MacsHeadroom•1mo ago
So, infinite context length by making it compute bound instead of memory bound. Curious how much longer this takes to run and when it makes sense to use vs RAG.
zfountas•1mo ago
Hi MacsHeadroom, first author here. Thanks for the great questions about compute/memory trade-offs.

The quick take: To give you an example of processing speed, with a 7B model on an NVIDIA V100, EM-LLM processes (or generates) about 326 tokens/sec with a 51.2K context window (which is quite competitive for these old GPUs).

More broadly, EM-LLM is designed to make ultra-long contexts (memory-prohibitive for standard O(n^2) attention) computationally tractable. The Appendix C of our paper https://openreview.net/pdf?id=BI2int5SAC details how: significantly better attention scaling, efficient O(nm) memory formation, and large KV cache management via CPU/disk offloading. While there's a slight per-chunk overhead compared to the simplest retrieval methods initially, the crucial part is our ability to handle sequences at scales infeasible for full-context models. For instance, we're successfully using 8B models with 10M token contexts on a single GPU without prohibitive delays.

Regarding RAG in particular, EM-LLM often shows significant gains on tasks needing deep understanding of a single, long, coherent context. A key reason is that EM-LLM allows each layer to retrieve and integrate relevant information from different "episodes" of the context independently, offering more nuance than a typical single RAG step, for similar overall resource use.

mountainriver•1mo ago
TTT, cannon layers, and titans seem like a stronger approach IMO.

Information needs to be compressed into latent space or it becomes computationally intractable

searchguy•1mo ago
do you have references to

> TTT, cannon layers, and titans

najarvg•1mo ago
This was the nearest reference I could find. Links to an unofficial pytorch implementation on Github are also linked in the threads somewhere - https://www.reddit.com/r/LocalLLaMA/comments/1i0q8nw/titans_...
vessenes•1mo ago
is titans replicated? I feel like lucidrains couldn't replicate.
logicchains•1mo ago
I think something like Titans explains Gemini's excellent long context performance. That would explain why the Titan team hasn't released the training code or hyperpameters used even though they said in the paper that they would, and why soon after that it came out that DeepMind would be holding off publishing new results for 6 months to avoid giving away competitive advantages.
p_v_doom•1mo ago
Interesting. Before there even was attention I was thinking that the episodic memory model offers something that could be very useful for neural nets, so its cool to see people testing that
killerstorm•1mo ago
Note that this works within a single sequence of tokens. It might be consistent with "episodic memory" metaphor if we consider a particular transformer run as its experience.

But this might be very different from what people expect from "memory" - i.e. ability to learn vast amounts of information and retrieve it as necessary.

This is more like a refinement of transformer attention: instead of running attention over all tokens (which is very expensive as it's quadratic), it selects a subset of token spans and runs fine-grained attention only on those. So it essentially breaks transformer attention into two parts - coarse-grained (k-NN over token spans) and fine-grained (normal).

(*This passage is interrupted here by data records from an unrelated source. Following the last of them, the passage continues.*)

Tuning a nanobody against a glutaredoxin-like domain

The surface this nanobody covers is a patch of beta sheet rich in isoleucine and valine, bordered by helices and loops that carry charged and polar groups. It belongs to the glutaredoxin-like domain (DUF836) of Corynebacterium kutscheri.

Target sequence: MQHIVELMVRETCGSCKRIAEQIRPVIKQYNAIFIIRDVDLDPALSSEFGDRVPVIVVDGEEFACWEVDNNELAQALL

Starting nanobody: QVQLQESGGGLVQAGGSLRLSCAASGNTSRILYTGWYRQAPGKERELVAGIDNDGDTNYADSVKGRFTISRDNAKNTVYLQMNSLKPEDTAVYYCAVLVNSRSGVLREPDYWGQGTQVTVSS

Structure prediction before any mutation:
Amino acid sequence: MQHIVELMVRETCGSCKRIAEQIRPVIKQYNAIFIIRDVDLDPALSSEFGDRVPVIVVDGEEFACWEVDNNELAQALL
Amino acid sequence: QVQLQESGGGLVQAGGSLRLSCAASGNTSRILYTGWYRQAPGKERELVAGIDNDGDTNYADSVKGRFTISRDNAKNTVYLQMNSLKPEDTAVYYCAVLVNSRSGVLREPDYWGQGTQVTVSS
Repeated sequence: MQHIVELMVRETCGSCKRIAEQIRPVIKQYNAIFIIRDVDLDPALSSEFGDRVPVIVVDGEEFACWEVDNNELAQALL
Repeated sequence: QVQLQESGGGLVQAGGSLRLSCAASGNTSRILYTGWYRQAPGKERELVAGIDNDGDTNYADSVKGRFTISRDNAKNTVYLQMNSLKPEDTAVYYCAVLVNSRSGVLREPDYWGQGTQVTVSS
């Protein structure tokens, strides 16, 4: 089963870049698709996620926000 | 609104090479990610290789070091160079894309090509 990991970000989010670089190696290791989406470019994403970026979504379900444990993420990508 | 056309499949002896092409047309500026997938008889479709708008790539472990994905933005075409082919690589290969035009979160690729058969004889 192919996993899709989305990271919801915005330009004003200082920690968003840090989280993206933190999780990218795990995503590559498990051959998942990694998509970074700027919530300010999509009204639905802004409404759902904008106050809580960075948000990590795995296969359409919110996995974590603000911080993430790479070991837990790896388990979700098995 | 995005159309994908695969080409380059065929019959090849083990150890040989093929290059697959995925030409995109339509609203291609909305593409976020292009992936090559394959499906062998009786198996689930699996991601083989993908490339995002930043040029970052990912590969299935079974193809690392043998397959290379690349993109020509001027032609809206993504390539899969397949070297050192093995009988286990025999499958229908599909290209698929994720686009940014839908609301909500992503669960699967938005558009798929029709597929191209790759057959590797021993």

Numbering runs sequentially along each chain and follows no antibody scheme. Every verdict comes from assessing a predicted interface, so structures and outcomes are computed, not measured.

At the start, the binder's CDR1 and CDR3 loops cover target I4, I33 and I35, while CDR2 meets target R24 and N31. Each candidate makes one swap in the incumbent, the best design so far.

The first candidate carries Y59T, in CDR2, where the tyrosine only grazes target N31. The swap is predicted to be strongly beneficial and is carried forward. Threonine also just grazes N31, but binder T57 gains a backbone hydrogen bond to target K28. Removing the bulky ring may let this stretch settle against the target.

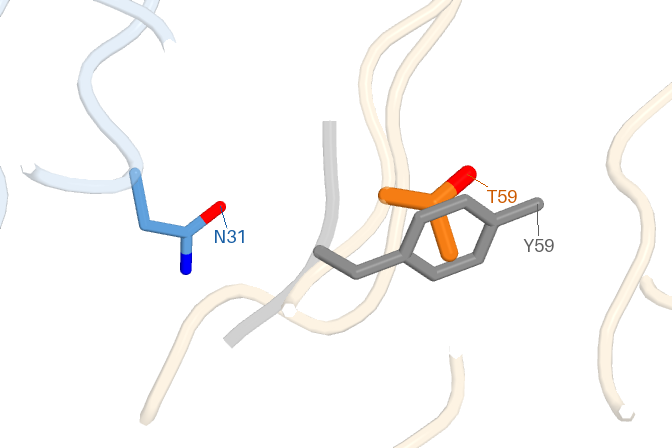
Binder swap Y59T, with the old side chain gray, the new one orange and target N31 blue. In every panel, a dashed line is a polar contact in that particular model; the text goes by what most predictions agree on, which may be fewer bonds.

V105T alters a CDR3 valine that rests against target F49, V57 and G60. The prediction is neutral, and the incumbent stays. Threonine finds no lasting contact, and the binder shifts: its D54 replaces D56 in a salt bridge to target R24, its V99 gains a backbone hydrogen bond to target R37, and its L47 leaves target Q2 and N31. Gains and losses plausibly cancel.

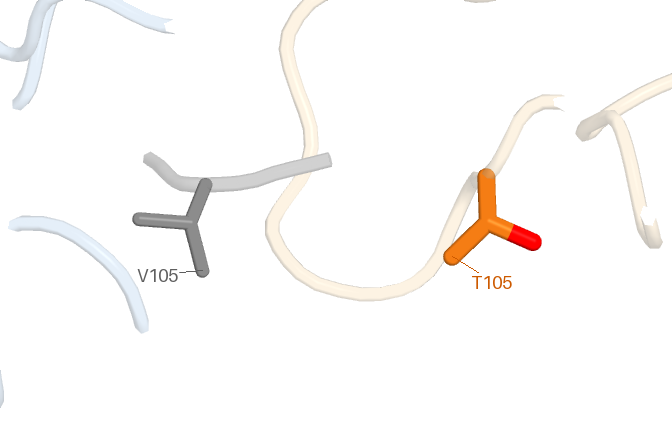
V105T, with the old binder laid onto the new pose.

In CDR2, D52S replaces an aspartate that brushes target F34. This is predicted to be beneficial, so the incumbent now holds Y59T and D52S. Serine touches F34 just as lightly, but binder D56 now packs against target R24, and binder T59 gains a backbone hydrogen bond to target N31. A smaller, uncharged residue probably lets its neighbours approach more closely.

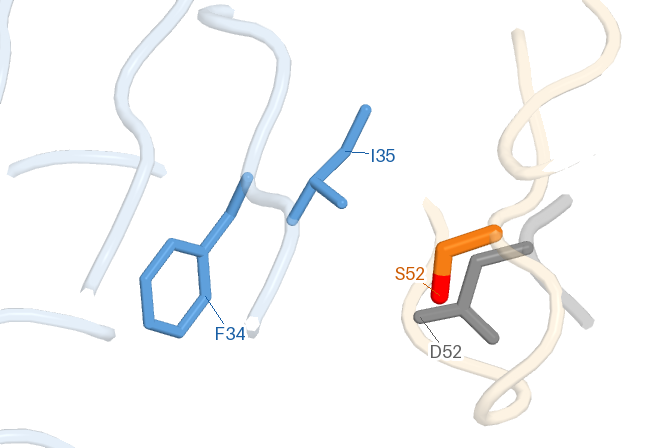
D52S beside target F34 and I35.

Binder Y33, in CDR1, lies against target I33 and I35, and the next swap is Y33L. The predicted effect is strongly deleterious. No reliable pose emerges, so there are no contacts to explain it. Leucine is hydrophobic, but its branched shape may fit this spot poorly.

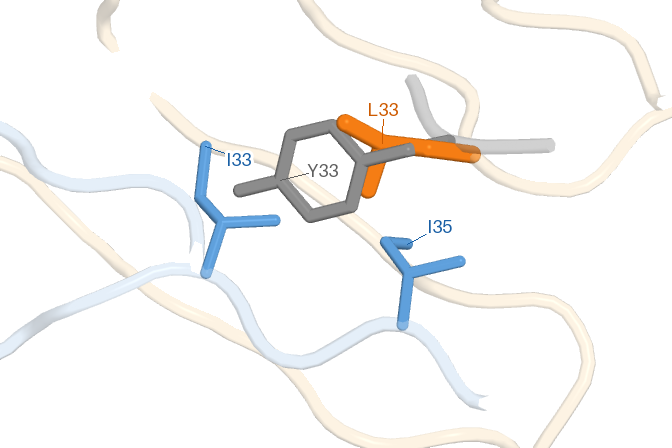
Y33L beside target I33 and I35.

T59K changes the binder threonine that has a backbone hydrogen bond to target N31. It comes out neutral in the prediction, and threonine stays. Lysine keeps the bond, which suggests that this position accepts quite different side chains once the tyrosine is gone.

It might be a great thing for long-context situations. But it doesn't make sense when you want millions of different facts to be considered - making them into long context is rather inefficient.

yorwba•1mo ago
It would be inefficient if you had to do it from scratch for every query, but if you can do it once as a preprocessing step and reuse the prepared context for many queries, it might start to become more efficient than a shorter context that includes only some documents but has to be reprocessed because it's different every time.
killerstorm•1mo ago
Yes, I think it might be a good solution where you have a context up to 10M of tokens and you do a lot of requests with that context. It might be relevant for agentic stuff which tends to produce long chat logs - especially with some gadgets on top, e.g. some 'episodes' might be completely removed as obsolete.

But I don't think it's a good solution for bigger amounts of data - as in that case it's more beneficial if that can be formed into independent memories.